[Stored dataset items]
╭──
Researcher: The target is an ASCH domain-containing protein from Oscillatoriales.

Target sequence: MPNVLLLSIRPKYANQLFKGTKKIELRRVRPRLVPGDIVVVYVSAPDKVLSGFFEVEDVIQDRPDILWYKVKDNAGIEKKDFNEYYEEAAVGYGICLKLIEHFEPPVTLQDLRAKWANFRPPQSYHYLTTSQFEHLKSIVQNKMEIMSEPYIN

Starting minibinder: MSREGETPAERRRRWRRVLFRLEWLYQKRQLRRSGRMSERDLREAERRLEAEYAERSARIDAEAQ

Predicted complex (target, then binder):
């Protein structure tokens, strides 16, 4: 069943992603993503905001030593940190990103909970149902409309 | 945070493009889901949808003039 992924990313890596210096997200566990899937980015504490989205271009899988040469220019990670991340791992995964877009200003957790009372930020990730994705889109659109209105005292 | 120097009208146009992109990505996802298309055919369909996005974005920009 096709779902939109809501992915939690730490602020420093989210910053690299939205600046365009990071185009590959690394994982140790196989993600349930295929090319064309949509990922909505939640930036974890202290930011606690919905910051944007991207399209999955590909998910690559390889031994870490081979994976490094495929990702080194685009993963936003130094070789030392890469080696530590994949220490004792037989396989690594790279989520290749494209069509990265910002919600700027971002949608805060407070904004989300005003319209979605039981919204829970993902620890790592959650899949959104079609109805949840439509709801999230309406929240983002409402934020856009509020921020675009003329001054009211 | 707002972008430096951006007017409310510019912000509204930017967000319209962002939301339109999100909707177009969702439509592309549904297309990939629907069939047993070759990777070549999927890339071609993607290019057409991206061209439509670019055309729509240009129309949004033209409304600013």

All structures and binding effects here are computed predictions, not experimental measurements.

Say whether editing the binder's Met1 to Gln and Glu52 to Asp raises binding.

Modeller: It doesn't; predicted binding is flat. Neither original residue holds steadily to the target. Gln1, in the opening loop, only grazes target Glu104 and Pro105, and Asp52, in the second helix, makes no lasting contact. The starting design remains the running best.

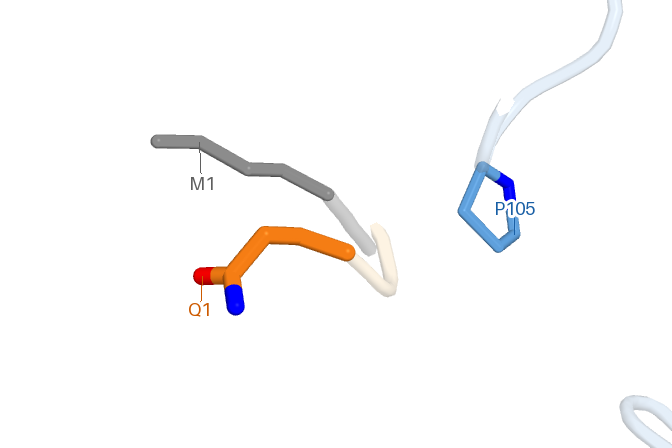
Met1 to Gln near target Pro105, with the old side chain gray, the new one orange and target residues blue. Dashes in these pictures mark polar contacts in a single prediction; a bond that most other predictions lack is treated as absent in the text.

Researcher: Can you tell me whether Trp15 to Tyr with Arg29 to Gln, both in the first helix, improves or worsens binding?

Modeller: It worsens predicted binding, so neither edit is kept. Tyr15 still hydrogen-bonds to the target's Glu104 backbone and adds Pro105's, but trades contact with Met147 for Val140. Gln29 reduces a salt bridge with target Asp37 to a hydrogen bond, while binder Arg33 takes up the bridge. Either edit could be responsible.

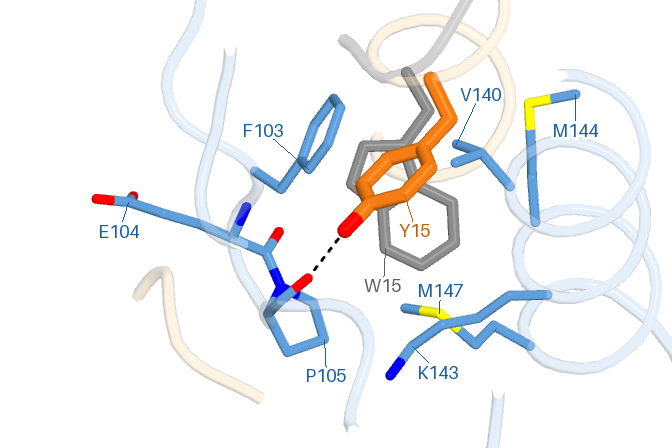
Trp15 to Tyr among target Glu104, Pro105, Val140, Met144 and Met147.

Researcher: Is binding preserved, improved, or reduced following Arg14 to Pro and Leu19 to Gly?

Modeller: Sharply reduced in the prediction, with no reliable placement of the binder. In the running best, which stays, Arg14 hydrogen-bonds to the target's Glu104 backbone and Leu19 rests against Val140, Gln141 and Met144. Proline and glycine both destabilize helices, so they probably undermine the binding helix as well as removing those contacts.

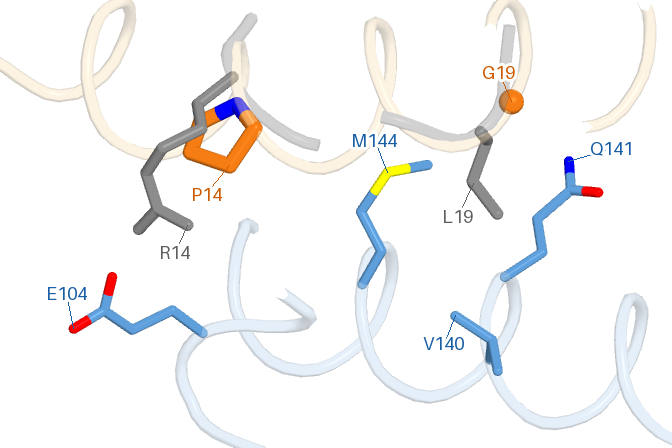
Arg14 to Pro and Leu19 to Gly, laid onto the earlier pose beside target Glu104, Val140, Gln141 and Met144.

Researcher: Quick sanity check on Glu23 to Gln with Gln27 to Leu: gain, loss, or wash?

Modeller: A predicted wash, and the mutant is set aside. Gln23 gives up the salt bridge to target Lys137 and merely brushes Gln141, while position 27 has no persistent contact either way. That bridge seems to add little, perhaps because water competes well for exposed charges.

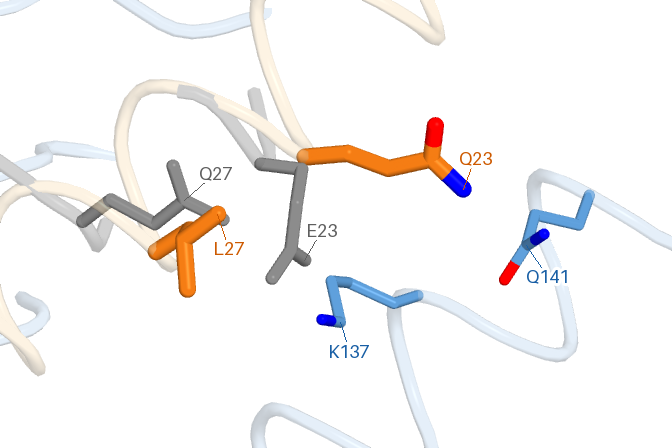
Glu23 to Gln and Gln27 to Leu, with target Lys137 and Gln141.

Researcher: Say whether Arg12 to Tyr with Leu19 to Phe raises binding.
╰──
What you are asked to do - Check the entries above for the word "whether" and copy every line where it turns up.

Response -
Say whether editing the binder's Met1 to Gln and Glu52 to Asp raises binding.
Researcher: Can you tell me whether Trp15 to Tyr with Arg29 to Gln, both in the first helix, improves or worsens binding?
Researcher: Say whether Arg12 to Tyr with Leu19 to Phe raises binding.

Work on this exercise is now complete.